The oddity has been difficult to explain, even among scientists.
However, the first study to look at immune response to coronavirus by sex has turned up a clue.
The findings published on Wednesday in Nature Journal reveals that men produce a weaker immune response to the virus than women.
The research suggests that men, particularly those aged above 60, may need to depend more on vaccines to protect against the infection.
It stated that overall, women’s bodies produced more T cells, which can kill virus-infected cells and stop the infection from spreading.
Men showed much weaker activation of T cells, and that lag was linked to how sick they became. The older the men, the weaker their T cell responses.
Akiko Iwasaki at Yale University School of Medicine in New Haven, Connecticut, and colleagues studied the immune responses of 98 men and women infected with SARS-CoV-2. All had mild to moderate symptoms.
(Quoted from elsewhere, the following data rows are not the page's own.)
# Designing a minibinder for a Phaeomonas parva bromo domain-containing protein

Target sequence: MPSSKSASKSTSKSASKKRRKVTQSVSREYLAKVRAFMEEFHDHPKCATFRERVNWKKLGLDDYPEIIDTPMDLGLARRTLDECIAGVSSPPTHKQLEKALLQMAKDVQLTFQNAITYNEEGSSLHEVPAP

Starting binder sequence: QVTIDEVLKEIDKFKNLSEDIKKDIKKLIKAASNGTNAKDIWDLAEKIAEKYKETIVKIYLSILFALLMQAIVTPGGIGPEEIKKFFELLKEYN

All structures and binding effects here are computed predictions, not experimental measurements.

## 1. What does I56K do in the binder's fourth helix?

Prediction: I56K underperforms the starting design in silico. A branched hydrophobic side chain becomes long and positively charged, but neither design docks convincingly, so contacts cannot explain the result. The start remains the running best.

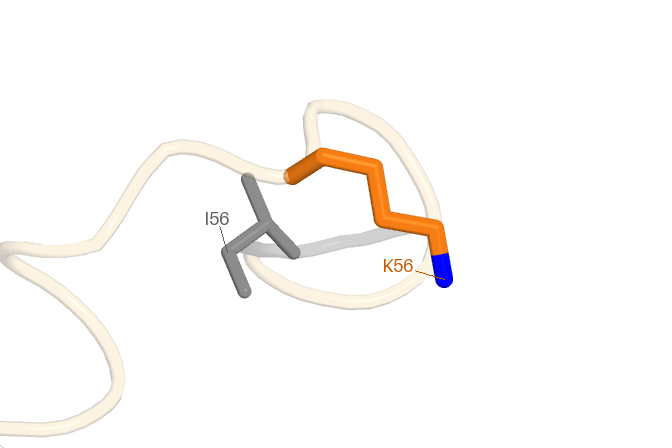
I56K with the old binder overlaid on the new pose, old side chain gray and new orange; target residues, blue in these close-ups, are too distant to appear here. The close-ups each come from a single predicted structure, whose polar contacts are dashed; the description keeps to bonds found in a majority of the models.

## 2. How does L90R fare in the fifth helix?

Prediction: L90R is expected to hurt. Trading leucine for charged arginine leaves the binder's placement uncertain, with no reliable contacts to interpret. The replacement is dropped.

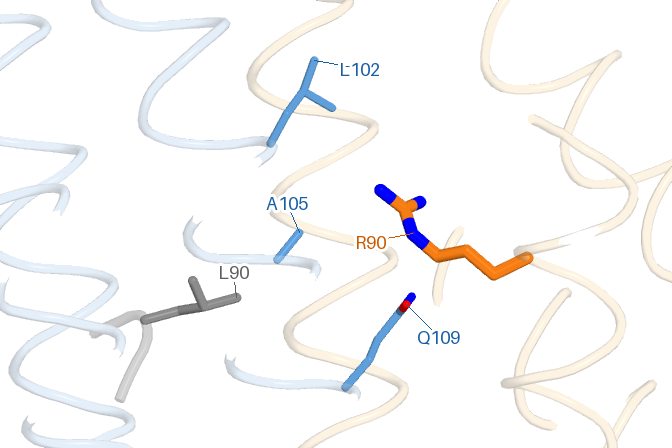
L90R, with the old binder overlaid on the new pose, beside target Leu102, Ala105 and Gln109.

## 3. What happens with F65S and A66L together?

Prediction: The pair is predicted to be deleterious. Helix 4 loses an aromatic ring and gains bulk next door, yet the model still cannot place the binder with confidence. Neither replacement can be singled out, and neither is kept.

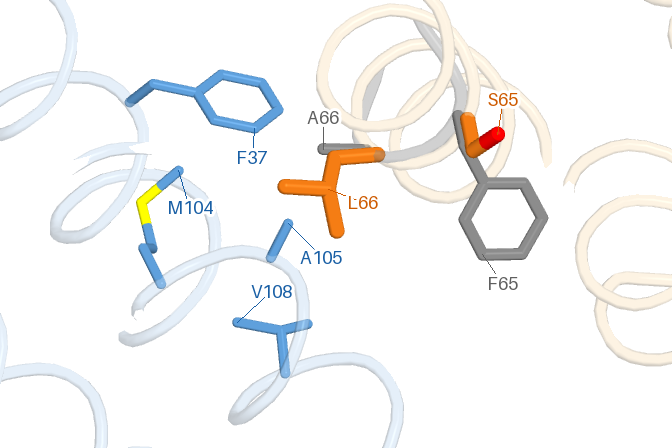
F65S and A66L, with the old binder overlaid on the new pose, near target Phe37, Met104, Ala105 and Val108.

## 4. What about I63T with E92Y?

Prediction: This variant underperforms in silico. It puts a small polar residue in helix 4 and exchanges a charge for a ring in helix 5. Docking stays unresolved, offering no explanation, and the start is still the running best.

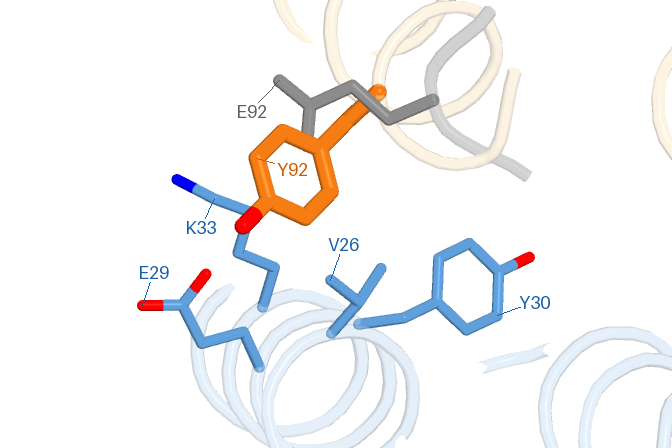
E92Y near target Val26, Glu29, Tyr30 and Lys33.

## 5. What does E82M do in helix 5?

The researchers noticed that male participants’ typical immune response to infection differed from that of female participants, which could explain the more severe disease often observed in men. (Nature recognizes that sex and gender are neither binary nor fixed.)
The team found that in general, men had higher levels of certain inflammation-causing proteins known as cytokines and chemokines circulating in their blood than had women. By contrast, women tended to have a stronger response from immune cells known as T cells than did men. In men, an increase in symptom severity over time was associated with a weak T-cell response; in women, it was associated with increased amounts of inflammatory cytokines.
The study proposes taking sex into account when treating people with COVID-19.